Supports active manufacturing with a focus on continuous improvement projects and operational excellence.
Coordinate internal resources and third parties/vendors to ensure execution of projects.
Ensure that all projects are delivered on time, within scope and within budget.
Developing project scopes and objectives, involving all relevant stakeholders and ensuring technical feasibility.
Develop detailed project plans to track progress.
Measure project performance using appropriate systems, tools and techniques.
Report and escalate to management as needed.
Manage the relationship with the client and all stakeholders.
Perform risk management to minimize project risks.
Establish and maintain relationships with third parties/vendors.

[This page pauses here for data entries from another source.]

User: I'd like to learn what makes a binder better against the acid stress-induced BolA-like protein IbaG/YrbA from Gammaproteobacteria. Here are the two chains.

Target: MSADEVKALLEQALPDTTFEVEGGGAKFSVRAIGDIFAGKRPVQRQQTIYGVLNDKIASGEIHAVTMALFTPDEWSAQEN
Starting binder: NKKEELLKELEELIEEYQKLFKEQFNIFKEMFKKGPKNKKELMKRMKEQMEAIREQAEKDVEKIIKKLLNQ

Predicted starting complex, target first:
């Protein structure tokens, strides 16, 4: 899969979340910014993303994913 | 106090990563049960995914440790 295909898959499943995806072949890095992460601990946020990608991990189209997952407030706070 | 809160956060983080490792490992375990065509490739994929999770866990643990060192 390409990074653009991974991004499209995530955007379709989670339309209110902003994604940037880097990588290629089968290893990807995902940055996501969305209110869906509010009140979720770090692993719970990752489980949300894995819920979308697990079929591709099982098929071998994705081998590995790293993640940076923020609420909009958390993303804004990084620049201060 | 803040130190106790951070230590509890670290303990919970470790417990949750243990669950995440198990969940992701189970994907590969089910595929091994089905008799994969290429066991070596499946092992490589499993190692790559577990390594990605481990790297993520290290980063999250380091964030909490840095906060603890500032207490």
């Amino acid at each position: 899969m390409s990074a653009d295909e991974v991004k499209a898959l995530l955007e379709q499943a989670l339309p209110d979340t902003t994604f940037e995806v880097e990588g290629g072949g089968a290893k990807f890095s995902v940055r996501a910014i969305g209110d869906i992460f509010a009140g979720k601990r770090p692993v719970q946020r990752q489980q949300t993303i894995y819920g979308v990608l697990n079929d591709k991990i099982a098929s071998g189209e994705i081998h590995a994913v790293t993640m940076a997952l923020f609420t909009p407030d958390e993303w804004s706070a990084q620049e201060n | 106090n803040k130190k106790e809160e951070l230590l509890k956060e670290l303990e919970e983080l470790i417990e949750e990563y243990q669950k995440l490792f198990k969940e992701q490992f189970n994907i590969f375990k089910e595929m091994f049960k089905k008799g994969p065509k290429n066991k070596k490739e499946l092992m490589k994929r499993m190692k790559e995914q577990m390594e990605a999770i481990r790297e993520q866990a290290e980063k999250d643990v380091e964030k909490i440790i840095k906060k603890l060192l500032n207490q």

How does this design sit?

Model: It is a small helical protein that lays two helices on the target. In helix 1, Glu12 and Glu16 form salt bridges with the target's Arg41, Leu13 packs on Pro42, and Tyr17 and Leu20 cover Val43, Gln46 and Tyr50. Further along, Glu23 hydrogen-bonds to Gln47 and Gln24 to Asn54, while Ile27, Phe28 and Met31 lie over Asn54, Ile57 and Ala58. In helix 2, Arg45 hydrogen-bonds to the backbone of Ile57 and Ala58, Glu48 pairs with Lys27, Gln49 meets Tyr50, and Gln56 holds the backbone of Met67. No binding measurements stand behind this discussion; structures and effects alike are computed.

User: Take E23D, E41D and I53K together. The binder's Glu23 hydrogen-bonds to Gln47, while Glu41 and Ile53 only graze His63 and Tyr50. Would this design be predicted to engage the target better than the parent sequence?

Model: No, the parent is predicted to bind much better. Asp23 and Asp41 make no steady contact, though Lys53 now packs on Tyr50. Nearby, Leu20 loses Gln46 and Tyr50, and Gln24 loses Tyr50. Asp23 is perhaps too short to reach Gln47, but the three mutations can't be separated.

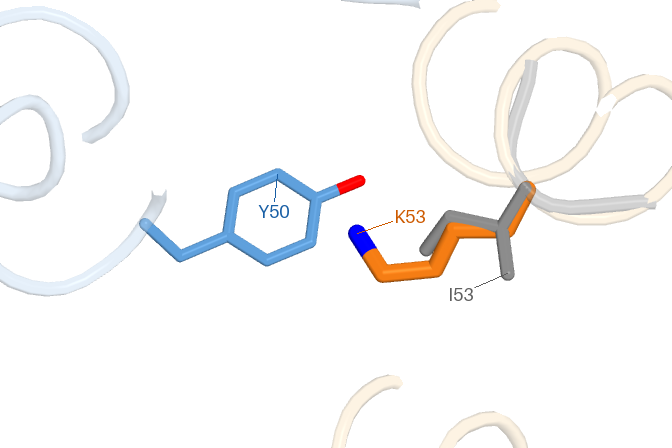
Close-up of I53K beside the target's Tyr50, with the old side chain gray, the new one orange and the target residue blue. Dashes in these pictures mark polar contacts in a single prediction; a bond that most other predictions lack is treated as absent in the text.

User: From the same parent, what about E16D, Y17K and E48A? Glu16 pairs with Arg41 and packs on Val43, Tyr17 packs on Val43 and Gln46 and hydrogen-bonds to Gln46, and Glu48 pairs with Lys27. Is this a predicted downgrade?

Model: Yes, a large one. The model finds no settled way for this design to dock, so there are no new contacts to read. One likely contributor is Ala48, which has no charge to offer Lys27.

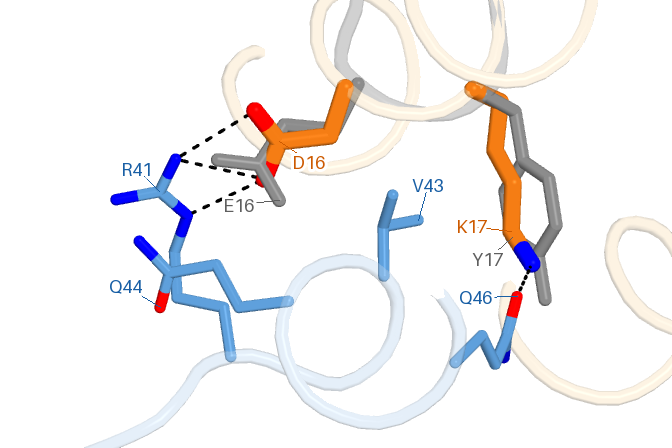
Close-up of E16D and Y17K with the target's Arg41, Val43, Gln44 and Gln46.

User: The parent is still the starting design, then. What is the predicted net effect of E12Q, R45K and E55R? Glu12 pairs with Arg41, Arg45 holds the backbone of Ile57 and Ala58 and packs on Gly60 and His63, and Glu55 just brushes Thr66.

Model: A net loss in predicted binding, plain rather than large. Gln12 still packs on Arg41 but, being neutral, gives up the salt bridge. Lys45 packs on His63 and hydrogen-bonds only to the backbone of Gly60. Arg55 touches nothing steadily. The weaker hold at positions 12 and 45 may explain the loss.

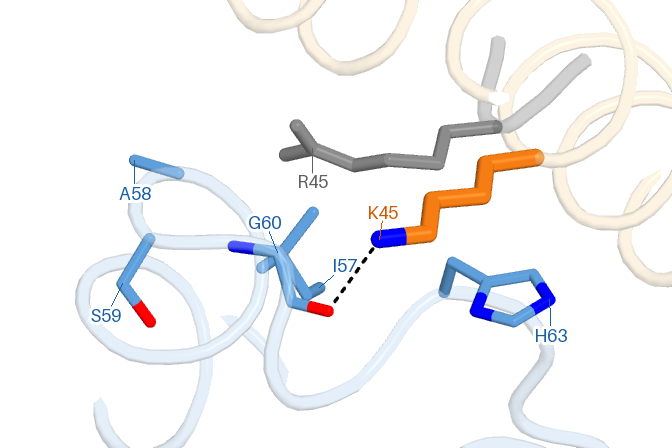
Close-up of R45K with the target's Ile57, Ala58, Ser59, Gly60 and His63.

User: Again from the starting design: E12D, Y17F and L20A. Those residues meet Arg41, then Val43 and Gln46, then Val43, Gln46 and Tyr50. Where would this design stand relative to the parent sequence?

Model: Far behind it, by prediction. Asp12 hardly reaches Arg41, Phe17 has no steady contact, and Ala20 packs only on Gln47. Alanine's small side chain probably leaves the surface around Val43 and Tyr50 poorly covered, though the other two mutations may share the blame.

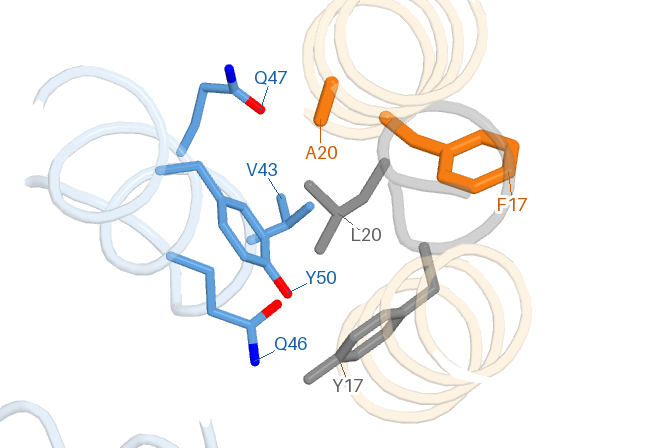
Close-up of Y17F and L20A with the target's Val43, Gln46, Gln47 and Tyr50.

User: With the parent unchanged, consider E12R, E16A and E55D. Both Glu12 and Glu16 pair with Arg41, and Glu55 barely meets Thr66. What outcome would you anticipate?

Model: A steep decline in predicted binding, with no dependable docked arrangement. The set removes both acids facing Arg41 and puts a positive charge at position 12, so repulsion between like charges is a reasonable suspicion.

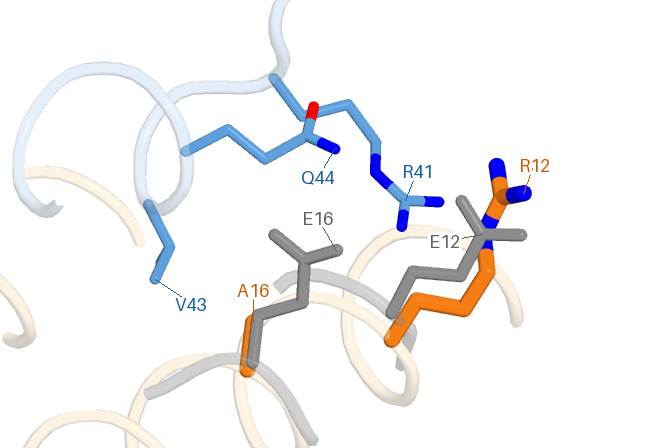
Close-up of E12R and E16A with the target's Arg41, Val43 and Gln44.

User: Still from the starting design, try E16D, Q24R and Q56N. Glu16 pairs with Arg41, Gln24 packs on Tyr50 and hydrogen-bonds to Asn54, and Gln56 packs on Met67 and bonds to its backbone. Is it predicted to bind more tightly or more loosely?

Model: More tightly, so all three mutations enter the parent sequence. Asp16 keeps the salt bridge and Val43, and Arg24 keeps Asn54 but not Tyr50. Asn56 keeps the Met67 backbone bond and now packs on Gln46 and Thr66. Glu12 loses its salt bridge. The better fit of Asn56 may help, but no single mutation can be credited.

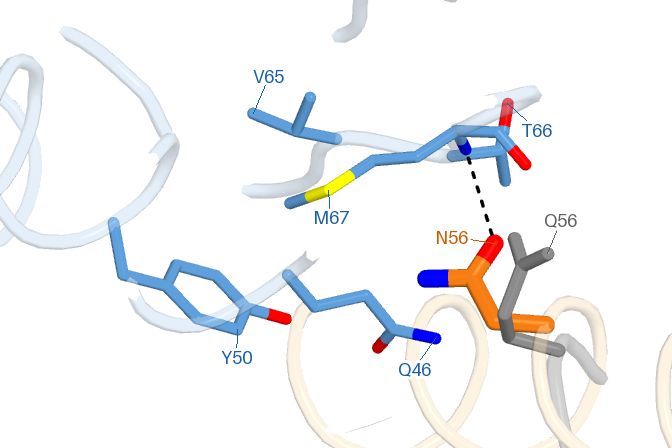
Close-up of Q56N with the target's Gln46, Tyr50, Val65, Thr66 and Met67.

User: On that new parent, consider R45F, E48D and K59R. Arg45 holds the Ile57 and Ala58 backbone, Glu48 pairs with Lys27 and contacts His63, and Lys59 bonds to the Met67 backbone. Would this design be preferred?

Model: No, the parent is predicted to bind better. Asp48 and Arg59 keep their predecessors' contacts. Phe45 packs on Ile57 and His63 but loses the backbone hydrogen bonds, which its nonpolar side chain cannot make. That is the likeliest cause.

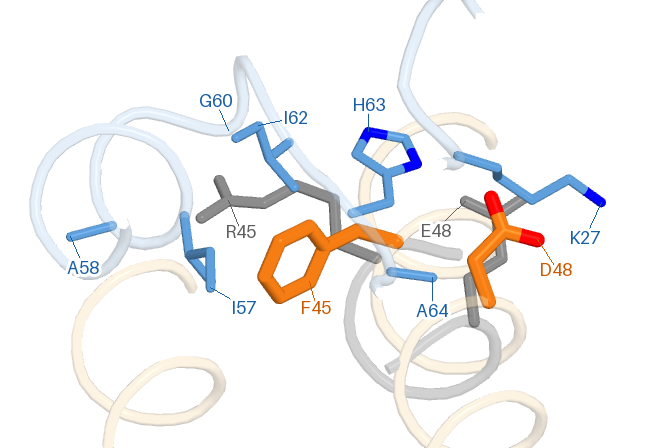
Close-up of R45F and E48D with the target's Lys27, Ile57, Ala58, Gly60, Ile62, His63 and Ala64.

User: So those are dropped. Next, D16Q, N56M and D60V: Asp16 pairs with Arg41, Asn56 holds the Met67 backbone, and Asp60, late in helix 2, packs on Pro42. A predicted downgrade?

Create and maintain comprehensive project documentation.
Present to the business and key stakeholders as appropriate.
Liaising with the Commercial and R&D teams as required, providing information for proposal development
Actively support timely closure of CAPAs, Complaint & audit actions.
Ensure effective engineering disciplines are followed to deliver launches of new products that can be reliably & repeatedly manufactured.
Identify potential capacity and operation efficiency opportunities.
Ensure all activities are performed in accordance with relevant regulations or requirements.
Any other duties as requested by Senior Management.